## WHAT IS EXPECTED
Could you give the number of lines in the entries below that contain the word "both"? Only the number is wanted.

-- SOURCE RECORDS follows --

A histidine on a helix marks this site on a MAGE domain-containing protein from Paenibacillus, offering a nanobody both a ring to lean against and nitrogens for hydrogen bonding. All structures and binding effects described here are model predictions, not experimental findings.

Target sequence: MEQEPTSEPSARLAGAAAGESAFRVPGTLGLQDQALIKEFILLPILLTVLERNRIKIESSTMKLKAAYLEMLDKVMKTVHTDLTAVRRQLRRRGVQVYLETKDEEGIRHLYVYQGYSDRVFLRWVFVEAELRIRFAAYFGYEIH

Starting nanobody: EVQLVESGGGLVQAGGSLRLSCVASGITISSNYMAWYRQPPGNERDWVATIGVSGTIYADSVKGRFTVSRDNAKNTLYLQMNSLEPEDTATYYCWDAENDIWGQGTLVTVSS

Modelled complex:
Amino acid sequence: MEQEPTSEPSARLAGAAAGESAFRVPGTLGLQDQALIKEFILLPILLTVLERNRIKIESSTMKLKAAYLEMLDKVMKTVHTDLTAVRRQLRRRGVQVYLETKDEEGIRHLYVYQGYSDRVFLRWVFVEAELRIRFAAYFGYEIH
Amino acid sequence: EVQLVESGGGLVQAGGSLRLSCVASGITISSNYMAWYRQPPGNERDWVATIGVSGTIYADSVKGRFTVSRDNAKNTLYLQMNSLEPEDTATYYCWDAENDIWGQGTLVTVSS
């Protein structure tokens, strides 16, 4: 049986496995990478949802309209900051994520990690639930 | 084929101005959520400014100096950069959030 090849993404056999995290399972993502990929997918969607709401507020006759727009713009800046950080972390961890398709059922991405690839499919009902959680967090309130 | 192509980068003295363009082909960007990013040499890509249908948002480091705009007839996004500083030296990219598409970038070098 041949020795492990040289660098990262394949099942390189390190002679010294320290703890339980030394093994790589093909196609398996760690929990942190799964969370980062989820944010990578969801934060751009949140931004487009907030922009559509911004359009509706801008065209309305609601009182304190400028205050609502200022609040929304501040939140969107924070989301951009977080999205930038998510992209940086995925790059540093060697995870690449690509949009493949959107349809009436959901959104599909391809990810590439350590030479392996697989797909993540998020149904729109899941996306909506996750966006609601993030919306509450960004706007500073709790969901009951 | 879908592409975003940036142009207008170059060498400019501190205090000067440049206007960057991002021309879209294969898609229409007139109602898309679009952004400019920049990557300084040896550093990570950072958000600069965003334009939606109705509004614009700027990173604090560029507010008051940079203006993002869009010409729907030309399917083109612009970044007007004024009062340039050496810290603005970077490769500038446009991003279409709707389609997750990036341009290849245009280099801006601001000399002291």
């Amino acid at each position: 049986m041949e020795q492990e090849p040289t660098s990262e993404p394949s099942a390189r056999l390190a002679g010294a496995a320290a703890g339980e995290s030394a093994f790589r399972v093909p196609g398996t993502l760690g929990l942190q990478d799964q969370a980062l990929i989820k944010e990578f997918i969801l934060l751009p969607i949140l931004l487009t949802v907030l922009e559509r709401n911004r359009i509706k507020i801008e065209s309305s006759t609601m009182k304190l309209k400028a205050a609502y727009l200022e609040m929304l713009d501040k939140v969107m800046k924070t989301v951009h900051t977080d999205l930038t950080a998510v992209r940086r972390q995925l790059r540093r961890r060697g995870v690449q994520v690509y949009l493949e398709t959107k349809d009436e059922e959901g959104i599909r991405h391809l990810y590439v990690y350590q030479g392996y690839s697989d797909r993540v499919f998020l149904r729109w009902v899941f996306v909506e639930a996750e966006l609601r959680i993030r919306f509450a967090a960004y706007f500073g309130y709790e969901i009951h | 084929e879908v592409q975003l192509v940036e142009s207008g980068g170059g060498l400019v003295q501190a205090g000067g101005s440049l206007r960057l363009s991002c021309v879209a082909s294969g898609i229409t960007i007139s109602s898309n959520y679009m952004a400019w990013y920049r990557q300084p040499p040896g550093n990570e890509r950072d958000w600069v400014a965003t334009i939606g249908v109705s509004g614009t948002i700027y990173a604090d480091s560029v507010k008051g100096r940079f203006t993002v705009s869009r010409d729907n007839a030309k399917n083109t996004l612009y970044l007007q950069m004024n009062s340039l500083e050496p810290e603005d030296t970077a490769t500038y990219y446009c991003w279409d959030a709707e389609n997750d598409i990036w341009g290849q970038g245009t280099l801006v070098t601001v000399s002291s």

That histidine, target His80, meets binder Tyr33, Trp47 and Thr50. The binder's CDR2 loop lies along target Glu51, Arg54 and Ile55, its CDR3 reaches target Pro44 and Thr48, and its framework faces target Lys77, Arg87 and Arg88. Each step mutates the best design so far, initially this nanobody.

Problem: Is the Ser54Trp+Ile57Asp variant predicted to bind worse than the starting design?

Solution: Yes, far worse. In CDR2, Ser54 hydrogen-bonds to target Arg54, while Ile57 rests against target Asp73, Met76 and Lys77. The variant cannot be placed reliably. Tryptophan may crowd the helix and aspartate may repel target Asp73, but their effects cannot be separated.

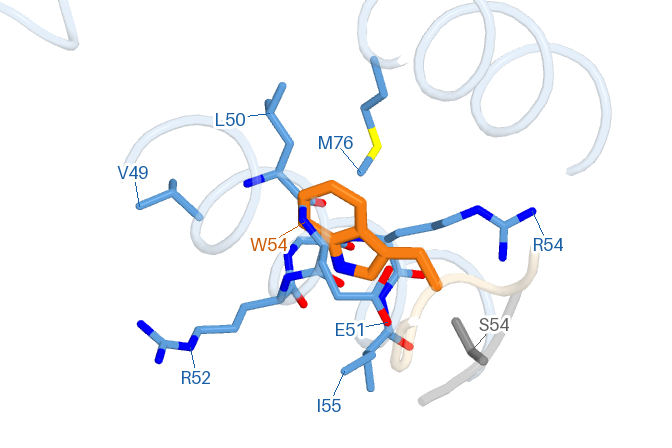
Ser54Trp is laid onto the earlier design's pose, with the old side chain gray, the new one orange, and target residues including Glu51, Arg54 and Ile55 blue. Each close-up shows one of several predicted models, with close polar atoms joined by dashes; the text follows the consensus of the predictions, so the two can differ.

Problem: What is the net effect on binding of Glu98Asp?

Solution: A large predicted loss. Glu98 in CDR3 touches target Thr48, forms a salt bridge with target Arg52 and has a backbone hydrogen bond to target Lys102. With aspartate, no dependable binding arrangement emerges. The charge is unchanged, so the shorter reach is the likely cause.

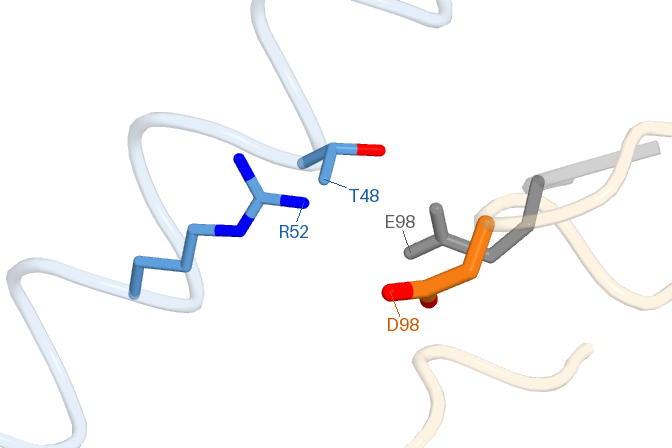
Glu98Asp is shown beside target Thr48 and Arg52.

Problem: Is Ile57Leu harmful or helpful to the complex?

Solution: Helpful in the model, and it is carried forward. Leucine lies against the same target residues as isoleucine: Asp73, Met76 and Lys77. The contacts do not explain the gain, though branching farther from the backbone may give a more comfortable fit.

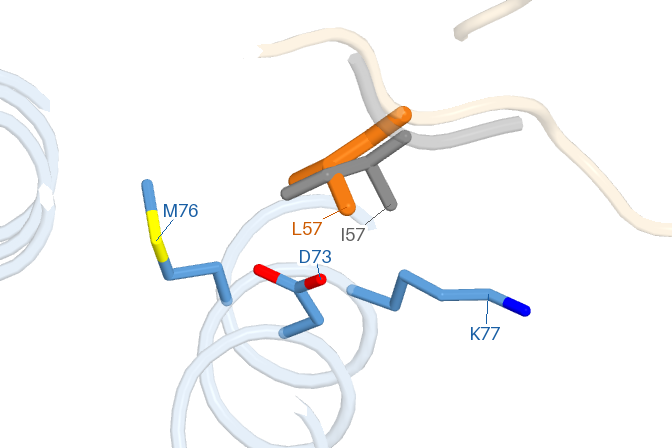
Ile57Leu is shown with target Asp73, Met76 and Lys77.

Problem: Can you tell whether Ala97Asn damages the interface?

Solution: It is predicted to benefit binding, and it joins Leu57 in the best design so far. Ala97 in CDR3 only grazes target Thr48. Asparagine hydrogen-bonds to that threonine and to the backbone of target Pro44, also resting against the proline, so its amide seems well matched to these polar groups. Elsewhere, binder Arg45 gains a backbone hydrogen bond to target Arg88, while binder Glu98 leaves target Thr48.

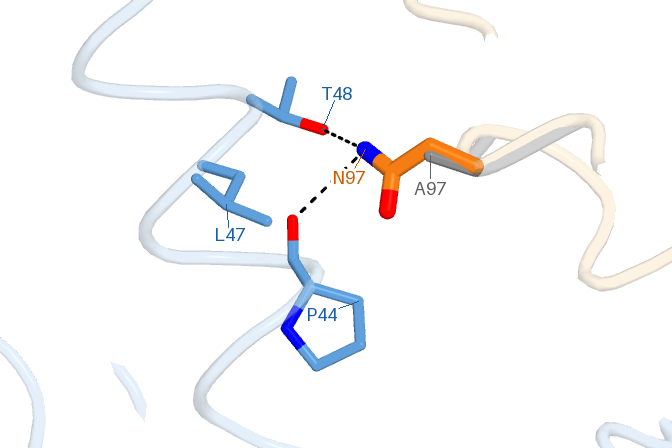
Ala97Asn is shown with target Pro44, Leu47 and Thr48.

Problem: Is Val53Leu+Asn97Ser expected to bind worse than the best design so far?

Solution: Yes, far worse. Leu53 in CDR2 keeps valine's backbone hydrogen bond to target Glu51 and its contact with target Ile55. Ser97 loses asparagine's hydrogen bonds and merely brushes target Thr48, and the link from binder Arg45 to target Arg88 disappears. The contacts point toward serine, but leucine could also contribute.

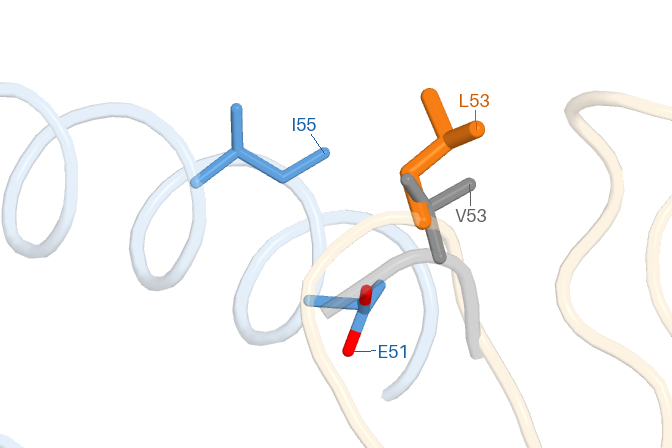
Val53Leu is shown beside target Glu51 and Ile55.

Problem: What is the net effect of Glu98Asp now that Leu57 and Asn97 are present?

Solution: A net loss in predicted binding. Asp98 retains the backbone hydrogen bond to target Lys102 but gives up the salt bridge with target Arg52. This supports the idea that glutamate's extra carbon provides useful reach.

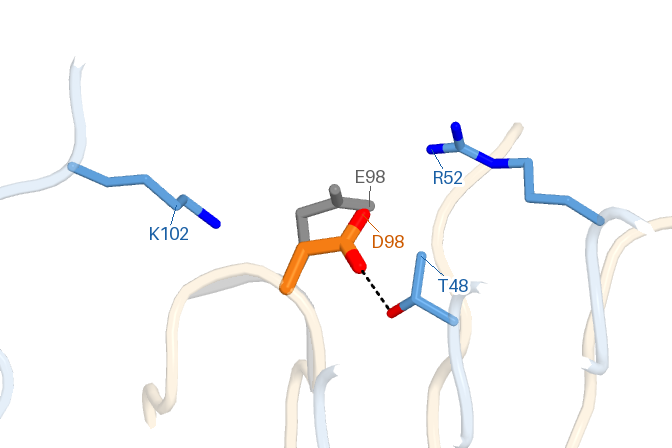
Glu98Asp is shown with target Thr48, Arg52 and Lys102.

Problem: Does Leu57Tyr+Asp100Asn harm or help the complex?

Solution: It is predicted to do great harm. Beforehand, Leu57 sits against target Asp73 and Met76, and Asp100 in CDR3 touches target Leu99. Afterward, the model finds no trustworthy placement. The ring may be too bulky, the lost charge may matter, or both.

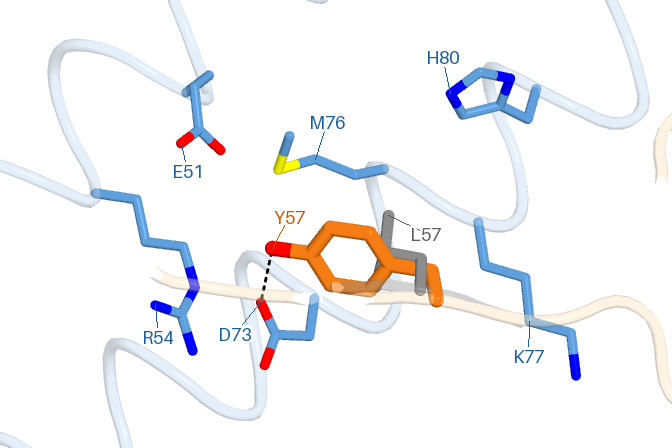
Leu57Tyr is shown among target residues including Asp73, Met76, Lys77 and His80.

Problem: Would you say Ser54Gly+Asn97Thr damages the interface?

-- SOURCE RECORDS concluded --

## SOLUTION TO THE PROBLEM
2